Superconductors and the periodic penetration parameter: Defining and utilizing in diverse applications

Abstract

There are various types of materials that have different levels of electrical conductivity, and one category is known as superconductors or superconducting materials. Superconducting materials are characterized by their complete lack of electrical resistivity. These materials are highly important due to their wide range of applications in electricity transmission, although they do have certain limitations. The Bardeen–Cooper–Schryver theory and the Ginzburg–Landau theory are two significant theories used to explain the nature of superconducting materials. Of particular interest in this study is the Ginzburg–Landau differential equation, which is considered a vital equation in this field. This equation belongs to a class of nonlinear differential equations. Our research focuses on simulating solutions to the Ginzburg–Landau equation under steady-state conditions. We conducted simulations for several superconducting materials, including aluminum, niobium, lead, tin, niobium germanide, niobium tin, vanadium silicate, lead hexa-molybdenum octa-sulfur, magnesium diboride, uranium triplatinum, potassium, barium copper oxide, yttrium, calcium copper oxide, and barium mercury.
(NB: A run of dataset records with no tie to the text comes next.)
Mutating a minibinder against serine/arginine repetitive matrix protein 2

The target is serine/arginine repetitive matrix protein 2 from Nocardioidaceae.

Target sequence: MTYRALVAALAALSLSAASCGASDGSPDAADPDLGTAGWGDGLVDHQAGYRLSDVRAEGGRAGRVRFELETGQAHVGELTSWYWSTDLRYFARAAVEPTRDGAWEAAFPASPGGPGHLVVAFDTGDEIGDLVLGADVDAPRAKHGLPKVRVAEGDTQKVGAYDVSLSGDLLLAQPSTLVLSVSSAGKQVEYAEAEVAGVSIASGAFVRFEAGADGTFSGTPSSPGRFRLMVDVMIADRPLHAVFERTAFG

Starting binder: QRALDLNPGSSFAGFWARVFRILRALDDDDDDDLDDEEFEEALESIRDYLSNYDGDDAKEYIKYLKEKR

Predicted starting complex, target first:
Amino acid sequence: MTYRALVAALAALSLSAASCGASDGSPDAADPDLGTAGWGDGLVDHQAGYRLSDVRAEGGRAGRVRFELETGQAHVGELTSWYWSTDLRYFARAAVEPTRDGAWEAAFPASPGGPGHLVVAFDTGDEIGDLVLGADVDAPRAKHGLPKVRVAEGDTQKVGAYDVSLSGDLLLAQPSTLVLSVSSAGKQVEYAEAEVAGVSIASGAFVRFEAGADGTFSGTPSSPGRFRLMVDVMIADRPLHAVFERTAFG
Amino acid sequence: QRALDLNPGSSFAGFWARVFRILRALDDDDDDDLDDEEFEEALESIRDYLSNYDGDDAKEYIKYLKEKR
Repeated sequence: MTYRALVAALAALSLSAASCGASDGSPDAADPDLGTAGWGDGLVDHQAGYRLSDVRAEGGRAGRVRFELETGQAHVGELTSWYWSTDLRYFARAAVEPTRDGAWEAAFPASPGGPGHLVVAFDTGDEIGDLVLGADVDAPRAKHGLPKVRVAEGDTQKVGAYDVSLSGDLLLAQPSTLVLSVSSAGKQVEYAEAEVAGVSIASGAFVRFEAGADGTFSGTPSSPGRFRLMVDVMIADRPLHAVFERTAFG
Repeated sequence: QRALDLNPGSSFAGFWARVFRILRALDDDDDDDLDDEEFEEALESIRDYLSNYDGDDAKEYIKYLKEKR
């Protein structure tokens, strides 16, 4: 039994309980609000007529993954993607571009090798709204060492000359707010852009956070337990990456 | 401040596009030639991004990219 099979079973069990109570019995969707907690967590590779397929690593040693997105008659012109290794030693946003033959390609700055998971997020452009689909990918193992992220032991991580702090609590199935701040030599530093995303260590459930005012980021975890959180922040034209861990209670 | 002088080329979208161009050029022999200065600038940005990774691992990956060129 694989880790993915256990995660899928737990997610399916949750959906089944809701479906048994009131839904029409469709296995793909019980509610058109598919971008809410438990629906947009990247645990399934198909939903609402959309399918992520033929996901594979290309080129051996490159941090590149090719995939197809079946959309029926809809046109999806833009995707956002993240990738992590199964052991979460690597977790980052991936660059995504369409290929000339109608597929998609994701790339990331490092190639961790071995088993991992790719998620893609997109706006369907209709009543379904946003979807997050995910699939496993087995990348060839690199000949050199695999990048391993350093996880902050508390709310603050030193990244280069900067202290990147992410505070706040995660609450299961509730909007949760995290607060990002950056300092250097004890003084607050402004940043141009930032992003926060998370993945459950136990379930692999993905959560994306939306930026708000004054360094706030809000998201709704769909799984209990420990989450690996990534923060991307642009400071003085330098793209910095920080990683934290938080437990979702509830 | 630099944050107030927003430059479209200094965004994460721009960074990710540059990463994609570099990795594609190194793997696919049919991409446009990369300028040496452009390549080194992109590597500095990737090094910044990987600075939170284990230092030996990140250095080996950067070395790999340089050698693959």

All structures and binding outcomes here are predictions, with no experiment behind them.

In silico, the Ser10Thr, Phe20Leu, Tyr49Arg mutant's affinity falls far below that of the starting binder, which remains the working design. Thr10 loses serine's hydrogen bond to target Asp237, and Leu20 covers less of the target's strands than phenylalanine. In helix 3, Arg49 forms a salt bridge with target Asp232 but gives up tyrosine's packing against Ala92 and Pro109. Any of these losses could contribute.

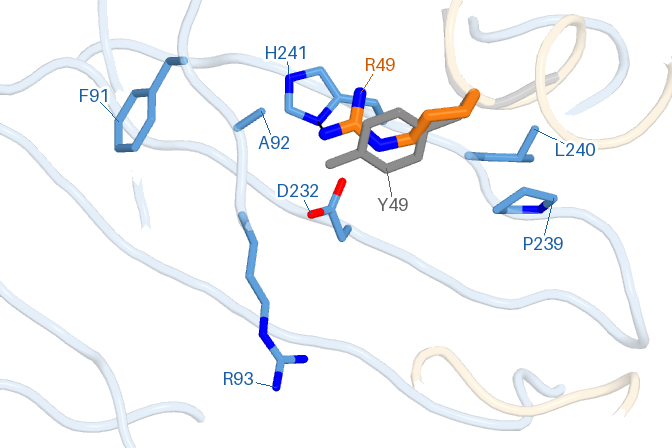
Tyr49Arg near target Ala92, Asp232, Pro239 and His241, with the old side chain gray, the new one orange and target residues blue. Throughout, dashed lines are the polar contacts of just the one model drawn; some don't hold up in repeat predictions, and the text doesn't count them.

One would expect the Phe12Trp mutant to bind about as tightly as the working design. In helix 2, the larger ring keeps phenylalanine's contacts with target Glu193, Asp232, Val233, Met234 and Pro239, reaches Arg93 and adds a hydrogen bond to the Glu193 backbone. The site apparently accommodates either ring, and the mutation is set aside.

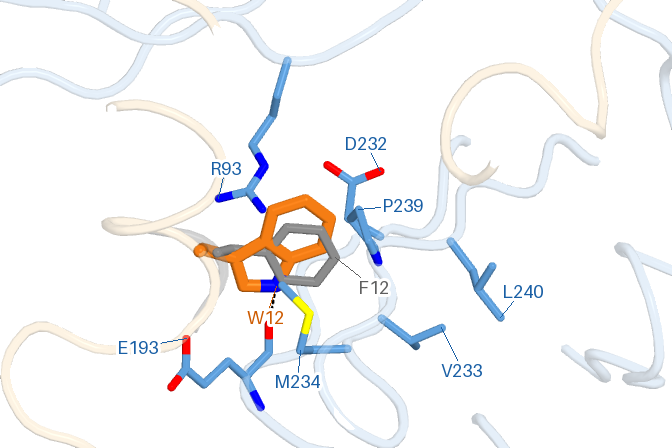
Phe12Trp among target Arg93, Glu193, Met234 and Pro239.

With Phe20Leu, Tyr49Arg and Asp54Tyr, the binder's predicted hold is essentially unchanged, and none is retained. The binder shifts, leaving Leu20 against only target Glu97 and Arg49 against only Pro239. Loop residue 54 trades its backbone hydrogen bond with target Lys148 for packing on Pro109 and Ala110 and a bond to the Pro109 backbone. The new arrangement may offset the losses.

We define a new parameter of the superconductor conduction materials, which is the periodic parameter of the superconductor. By analyzing the periodic solutions obtained from the Ginzburg–Landau differential equation, we were able to determine the values of the periodic penetration parameters for each material. Notably, monatomic superconducting materials exhibited periodic penetration parameters in the range of tens of micrometers, while tetra- and penta-elements materials had values in the tens of nanometers. Superconducting materials of two or three different elements showed average values for these parameters. These findings provide valuable insights into the characteristics and behavior of various superconducting materials.